Are there analogues of eigenvalues/eigenvectors for a ring homomorphism/endomorphism? My question is very simple. To put it in a context, a linear transformation is nothing but a homomorphism from a vector space to another. I usually visualize the action of a linear transformation by thinking of what it does to the unit hypersphere. Eigenvectors together with their eigenvalues describe the axes of action in this case.
I couldn't find an explicit reference to any sort of analogue of this phenomenon to ring homomorphisms/endomorphisms. Specifically, is there a standard way to describe the action of a ring homomorphism/endomorphism in the described sense? Even more specifically, what would be the analogue of an orthogonal transformation (with all eigenvalues modulus 1) in the realm of ring homomorphisms/endomorphisms?
edit: I believe now that I asked my question in a rather haphazard way. But I am keeping the first two paragraphs intact. I am not a mathematician and in the past few years I taught myself what it looks like almost completely ignoring technical details and first concentrating on the concepts. What I would be asking is in fact what the set of all ring homomorphisms/endomorphisms (from a ring to itself/to another one) look like?
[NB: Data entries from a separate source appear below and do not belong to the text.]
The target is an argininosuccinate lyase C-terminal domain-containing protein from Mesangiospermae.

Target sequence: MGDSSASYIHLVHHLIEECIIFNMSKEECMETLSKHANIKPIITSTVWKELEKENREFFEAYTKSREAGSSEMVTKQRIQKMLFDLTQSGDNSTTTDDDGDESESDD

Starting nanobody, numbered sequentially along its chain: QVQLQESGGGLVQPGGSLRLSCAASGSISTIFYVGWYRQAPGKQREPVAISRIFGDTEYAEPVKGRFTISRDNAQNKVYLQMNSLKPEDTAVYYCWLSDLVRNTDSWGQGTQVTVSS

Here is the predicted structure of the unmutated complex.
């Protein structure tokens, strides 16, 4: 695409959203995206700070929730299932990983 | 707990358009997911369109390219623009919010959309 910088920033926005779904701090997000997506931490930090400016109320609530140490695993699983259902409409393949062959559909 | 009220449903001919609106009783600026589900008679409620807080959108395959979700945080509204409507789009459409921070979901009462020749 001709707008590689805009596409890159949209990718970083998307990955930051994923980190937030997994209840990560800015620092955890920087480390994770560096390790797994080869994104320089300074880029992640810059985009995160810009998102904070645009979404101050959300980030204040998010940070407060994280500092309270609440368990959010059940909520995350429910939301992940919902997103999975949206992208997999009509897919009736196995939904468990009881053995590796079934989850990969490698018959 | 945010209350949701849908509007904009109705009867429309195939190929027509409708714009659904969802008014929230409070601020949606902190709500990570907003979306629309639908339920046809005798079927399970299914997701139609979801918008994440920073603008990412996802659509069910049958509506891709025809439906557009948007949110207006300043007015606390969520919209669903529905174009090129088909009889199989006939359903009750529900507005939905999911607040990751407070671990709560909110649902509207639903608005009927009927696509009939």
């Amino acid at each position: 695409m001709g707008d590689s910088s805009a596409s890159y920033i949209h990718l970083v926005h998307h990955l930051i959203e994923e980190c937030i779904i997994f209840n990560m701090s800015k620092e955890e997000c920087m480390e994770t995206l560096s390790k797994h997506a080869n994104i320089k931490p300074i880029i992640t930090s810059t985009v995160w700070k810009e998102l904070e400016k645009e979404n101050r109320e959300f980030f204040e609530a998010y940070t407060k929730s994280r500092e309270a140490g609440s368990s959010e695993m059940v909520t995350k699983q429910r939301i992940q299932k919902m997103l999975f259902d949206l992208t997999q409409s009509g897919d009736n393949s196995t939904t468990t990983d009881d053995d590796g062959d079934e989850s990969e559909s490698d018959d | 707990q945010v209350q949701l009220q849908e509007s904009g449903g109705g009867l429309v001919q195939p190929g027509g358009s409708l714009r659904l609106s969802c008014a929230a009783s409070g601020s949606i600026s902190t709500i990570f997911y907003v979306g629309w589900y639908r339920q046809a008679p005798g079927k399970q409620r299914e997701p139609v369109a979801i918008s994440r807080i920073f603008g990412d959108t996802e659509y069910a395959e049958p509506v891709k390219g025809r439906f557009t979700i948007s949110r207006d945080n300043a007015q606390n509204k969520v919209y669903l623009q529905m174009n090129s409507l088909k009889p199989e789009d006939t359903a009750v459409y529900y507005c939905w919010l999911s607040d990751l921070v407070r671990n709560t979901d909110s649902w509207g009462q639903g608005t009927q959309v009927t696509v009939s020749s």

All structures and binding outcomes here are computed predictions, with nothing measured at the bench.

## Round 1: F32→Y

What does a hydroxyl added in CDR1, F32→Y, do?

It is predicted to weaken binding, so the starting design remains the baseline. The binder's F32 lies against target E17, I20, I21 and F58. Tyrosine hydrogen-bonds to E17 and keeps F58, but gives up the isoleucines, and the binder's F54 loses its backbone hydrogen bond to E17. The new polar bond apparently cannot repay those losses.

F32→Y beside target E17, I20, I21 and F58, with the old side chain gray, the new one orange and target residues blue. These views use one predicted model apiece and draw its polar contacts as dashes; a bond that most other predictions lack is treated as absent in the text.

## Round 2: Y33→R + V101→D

Can I introduce any metric/criteria to distinguish them, saying these are well behaving and these are not, just like I can do for linear transformations?
 A: You can't talk about the eigenvectors of a linear transformation between two different vector spaces. You can only talk about the eigenvectors of a linear transformation from a vector space to itself. So the analogous question is about ring endomorphisms, but ring endomorphisms are complicated in general and don't admit a description anywhere near as simple as the description of linear transformations. 
For example, understanding the behavior of ring endomorphisms of $\mathbb{C}(x)$ is highly nontrivial and leads to complicated phenomena like Julia sets. The elements of Galois groups are also ring endomorphisms, and understanding Galois groups is also a major problem (e.g. understanding the absolute Galois group of the rationals is a major goal of modern number theory). 
A: Look at the equation $Tx=\lambda x$. Since the $x$ is in both sides, it looks like $T:R\to R$ for the equation to make sense, and moreover we need to figure out what $\lambda$ is, whether it is just from $R$ or from some module action on elements of $R$.
I'll call $x$ and "eigenelement" of $R$. As with vector spaces, you'll have no problem verifying that eigenelements corresponding to the same eigenvalue $\lambda$ form a subgroup of $R$. In order to form a right ideal of $R$, though, we would need $T(xr)=\lambda xr$ for arbitrary $r\in R$. This is even unlikely when $R$ is commutative, for we have that $T(xr)=T(r)\lambda x$, and there is no guarantee that $T(r)=r$. So, hope is lost for "eigenideals" of $R$.
I suppose this means that you can talk about "eigensubgroups of $R$", but I've never heard anything like this leading to a useful decomposition of $R$. Certainly it would be unusual for it to turn out to play well with the multiplicative structure. 
Things get a little better if you allow yourself to consider a $K$ algebra $R$ for a commutative ring $K$. In this case, you would also be requring the ring endomorphism $T$ to be $K$ linear. Accordingly, $R$ is just a $K$ module, and your ring endomorphism is a fortiori a $K$ module homomorphism. That would allow $K$-eigenvectors to be described for $T$, but they would only be giving information about $T$ as a $K$ linear enomorphism of $K$ modules, and it wouldn't have much to say about the fact that $T$ is multiplicative.